Мужчина отступил назад, отпустив её. Отряхнул руки, как будто она была грязной.

— У неё есть то, что мне нужно.

Хорснелл посмотрел на Смолевку. Худой, с жилистыми руками, дочерна загоревшими на солнце. Он не отличался разговорчивостью на домашних молитвах, хотя он один из немногих слуг, умеющий читать, и Смолевка видела, как он старательно проговаривал слова Библии.

— Это правда, мисс Доркас?

— Нет! — она покачала головой. — Я даже не знаю, что это!

— Что это, мистер?

— Печать.

Мужчина, казалось, прикидывал, хватит ли ему времени выхватить пистолет из-под ремня, но Тобиас Хорснелл держал мушкетон наготове. Безразличным голосом он спросил.
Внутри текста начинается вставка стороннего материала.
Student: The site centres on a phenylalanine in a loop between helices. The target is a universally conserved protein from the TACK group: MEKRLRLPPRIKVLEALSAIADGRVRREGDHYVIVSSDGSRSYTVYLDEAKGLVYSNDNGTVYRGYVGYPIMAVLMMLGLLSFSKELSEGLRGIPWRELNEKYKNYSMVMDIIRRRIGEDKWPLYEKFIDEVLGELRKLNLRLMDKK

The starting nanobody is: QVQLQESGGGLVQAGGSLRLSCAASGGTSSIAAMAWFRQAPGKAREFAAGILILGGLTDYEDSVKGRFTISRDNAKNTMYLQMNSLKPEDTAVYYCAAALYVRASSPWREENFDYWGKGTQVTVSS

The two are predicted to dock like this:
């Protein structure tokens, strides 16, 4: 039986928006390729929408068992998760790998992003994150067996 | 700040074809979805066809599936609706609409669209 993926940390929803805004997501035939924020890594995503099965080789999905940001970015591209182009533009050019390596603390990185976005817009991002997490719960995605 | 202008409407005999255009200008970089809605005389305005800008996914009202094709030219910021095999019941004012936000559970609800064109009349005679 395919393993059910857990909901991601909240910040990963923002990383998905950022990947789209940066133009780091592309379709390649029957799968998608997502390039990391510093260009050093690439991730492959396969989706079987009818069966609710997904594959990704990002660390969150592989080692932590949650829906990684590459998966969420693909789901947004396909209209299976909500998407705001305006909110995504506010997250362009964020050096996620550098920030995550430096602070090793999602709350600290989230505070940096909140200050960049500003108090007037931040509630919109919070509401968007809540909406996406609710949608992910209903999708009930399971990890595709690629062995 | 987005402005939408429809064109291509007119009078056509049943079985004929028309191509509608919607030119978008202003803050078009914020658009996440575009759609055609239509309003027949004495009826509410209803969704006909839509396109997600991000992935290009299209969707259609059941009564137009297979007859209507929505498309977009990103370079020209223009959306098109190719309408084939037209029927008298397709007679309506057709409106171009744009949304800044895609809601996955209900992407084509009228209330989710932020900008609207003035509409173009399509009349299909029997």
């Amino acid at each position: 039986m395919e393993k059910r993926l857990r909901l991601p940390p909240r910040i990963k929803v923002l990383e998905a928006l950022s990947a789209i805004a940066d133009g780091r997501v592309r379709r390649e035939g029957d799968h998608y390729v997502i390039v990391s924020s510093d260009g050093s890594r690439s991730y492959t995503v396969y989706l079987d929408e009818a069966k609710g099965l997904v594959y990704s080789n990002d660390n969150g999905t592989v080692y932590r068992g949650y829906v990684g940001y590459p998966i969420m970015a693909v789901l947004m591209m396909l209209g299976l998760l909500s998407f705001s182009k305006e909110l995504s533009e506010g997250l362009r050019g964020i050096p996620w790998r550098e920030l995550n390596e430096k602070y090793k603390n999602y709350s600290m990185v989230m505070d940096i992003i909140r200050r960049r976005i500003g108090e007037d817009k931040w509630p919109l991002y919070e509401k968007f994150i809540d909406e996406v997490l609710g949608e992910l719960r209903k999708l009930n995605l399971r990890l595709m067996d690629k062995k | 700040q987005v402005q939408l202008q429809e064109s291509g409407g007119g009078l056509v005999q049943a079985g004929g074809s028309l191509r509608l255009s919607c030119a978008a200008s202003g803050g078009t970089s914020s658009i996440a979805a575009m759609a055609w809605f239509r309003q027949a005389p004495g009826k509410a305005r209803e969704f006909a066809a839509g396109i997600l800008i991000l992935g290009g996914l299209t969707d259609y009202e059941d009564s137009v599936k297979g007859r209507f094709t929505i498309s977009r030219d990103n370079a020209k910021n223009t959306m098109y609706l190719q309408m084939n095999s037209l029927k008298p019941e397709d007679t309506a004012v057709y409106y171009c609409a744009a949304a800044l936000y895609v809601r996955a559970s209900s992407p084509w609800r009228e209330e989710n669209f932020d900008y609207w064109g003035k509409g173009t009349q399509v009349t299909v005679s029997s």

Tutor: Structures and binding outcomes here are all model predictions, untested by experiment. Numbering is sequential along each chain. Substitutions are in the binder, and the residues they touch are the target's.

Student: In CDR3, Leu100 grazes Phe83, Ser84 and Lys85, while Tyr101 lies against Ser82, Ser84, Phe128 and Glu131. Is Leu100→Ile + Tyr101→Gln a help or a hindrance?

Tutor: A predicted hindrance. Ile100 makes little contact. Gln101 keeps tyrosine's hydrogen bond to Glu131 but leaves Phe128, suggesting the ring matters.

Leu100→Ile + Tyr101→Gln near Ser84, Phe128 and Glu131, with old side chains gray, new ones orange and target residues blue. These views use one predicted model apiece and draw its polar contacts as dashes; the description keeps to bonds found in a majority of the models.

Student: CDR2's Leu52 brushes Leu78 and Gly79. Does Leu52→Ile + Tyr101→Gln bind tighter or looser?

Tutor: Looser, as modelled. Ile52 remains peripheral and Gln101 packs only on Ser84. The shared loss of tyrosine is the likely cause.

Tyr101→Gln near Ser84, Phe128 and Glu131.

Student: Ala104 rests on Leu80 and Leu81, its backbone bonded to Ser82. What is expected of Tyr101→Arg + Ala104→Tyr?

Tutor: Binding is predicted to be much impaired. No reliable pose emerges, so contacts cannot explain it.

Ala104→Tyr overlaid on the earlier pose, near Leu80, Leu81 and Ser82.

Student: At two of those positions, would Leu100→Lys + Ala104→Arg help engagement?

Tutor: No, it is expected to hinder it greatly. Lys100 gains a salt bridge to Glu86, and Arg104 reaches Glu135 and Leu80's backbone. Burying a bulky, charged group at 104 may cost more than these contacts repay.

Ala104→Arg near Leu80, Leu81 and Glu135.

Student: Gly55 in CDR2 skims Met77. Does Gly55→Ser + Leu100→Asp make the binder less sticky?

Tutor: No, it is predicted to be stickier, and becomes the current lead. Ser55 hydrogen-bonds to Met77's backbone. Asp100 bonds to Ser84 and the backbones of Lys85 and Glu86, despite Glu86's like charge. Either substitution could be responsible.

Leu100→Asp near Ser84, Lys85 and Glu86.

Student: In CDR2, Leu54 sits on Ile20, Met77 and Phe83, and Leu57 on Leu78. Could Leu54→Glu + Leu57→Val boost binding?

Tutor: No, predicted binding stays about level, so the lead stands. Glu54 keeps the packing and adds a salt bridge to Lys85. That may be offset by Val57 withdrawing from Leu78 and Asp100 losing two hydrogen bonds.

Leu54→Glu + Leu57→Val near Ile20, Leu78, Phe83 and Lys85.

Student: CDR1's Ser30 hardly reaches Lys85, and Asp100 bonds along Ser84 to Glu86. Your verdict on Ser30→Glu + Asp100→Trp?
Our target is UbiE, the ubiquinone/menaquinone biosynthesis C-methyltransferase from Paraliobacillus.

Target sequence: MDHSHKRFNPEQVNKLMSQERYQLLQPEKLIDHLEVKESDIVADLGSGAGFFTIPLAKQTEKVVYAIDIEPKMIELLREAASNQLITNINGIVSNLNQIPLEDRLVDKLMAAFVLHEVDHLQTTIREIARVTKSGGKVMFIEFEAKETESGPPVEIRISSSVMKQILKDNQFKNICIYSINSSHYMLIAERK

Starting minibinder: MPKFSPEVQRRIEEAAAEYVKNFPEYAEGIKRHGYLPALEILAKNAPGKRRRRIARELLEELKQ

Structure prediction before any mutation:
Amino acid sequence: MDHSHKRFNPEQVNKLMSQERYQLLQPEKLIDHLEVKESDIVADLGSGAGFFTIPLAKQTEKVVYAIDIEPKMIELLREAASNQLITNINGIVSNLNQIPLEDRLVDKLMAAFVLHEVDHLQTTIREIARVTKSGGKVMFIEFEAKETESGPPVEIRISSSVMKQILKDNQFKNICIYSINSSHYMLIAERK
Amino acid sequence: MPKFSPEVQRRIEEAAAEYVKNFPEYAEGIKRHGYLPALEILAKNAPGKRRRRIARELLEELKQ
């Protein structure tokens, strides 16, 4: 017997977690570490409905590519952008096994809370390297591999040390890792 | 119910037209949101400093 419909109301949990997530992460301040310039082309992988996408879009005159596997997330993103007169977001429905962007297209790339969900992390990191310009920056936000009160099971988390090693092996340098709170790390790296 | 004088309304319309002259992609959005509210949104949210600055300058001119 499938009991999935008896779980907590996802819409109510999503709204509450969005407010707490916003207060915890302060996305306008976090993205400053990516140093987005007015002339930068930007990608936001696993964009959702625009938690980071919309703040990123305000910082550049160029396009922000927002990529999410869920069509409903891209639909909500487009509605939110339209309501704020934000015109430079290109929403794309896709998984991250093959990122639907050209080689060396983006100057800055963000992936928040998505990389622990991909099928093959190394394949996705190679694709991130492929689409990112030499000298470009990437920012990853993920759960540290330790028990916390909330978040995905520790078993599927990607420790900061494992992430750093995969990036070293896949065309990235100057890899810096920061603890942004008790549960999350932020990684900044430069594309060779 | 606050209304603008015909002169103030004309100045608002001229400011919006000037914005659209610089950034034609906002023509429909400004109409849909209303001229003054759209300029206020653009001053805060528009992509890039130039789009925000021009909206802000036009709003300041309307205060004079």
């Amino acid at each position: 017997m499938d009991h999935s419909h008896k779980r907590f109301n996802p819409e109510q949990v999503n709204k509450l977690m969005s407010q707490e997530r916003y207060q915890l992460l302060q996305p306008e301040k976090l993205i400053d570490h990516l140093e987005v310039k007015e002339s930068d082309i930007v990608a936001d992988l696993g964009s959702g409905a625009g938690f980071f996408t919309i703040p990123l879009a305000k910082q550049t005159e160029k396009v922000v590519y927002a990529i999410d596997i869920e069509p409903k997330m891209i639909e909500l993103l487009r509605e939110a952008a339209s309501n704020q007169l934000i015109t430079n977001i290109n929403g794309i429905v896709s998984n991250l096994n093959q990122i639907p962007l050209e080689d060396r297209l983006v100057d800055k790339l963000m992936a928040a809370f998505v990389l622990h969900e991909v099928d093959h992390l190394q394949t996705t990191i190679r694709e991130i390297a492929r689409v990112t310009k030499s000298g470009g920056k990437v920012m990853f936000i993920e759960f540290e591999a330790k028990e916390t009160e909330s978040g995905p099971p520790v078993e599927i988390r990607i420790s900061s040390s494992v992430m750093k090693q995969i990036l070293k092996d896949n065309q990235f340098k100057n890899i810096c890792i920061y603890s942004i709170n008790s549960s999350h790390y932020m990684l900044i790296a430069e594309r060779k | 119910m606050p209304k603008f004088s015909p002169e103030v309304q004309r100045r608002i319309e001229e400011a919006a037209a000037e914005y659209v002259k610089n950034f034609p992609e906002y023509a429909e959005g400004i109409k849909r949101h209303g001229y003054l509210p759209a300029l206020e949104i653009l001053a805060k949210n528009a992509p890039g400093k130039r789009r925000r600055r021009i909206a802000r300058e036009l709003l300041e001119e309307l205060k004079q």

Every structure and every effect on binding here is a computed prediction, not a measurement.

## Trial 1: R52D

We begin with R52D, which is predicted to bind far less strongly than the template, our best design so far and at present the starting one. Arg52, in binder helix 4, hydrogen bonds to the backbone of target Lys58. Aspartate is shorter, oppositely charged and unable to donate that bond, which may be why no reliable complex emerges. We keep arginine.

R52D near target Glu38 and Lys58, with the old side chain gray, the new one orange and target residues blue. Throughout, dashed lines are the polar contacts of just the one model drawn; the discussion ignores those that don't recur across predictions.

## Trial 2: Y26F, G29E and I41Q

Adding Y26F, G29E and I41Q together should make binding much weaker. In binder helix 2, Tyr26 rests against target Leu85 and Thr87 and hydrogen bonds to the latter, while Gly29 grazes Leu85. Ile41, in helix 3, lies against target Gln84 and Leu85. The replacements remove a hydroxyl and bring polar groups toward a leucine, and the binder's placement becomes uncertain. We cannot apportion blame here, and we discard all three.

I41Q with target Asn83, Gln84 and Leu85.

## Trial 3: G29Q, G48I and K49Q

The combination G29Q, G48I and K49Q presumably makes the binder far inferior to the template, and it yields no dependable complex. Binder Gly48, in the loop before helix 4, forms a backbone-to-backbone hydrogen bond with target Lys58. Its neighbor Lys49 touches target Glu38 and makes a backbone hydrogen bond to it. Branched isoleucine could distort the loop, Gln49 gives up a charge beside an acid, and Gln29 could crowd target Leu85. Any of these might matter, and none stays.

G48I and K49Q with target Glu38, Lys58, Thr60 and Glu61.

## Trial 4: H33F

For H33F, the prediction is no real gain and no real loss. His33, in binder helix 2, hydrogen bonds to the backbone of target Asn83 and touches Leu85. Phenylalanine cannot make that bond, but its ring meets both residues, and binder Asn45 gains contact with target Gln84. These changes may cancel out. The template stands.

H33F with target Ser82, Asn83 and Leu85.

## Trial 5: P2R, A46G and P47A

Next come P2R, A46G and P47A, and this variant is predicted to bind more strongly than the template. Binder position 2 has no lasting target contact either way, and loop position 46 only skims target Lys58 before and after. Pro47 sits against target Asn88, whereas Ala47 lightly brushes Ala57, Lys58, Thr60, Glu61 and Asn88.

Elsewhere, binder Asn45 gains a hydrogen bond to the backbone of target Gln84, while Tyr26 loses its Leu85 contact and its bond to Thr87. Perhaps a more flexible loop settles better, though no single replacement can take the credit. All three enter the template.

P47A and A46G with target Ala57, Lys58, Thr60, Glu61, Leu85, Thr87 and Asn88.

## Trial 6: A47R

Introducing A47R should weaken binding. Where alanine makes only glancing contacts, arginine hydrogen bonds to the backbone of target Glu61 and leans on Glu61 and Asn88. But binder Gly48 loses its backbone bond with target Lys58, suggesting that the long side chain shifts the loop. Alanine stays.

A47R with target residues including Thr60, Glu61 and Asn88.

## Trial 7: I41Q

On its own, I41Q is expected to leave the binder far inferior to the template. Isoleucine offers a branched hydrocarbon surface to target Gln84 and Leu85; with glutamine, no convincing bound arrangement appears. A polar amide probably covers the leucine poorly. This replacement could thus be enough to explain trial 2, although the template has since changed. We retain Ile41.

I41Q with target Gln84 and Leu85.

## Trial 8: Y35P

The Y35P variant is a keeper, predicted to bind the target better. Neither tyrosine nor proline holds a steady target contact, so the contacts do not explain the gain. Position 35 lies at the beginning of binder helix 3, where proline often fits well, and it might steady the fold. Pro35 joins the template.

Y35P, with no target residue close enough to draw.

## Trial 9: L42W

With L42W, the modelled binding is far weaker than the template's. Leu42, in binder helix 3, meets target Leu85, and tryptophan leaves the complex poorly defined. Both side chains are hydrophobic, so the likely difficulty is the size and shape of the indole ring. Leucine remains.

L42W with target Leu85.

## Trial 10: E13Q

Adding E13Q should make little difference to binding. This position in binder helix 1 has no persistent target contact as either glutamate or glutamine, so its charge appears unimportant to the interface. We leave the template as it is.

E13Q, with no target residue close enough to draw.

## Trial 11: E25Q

— У вас есть печать, мисс Доркас?

— Нет.

— Ну, мистер. Вот ваш ответ. Думаю, вам нужно идти, — мушкетон добавил убедительности к вежливому предложению, и Хорснелл держал ружье наперевес, пока чужак не ушёл со двора. Только потом он опустил дуло и медленно улыбнулся ей.

— Оно не было заряжено, но Господь бережет нас. Надеюсь, вы сказали правду, мисс Доркас.

— Правду.

— Хорошо, хвала Богу. Это безбожный человек, мисс Доркас, и за этими стенами таких людей множество.

При этих словах она нахмурилась. Она не часто разговаривала с Тобиасом Хорснеллом, он не заходил в дом кроме как на молитвы, а теперь, казалось, он предугадал её намерение убежать. Иначе, зачем он обратил её внимание на опасности за пределами Уирлаттона?

Она разгладила воротник своего платья.

— Спасибо.

— Благодарите вашего Господа и Спасителя, мисс. В беспокойные времена он всегда поблизости, — он наклонился, чтобы подобрать и погладить котенка. — Я могу рассказать вам историю о Его милосердии, мисс Доркас.

— И историю о Его возмездии, мистер Хорснелл?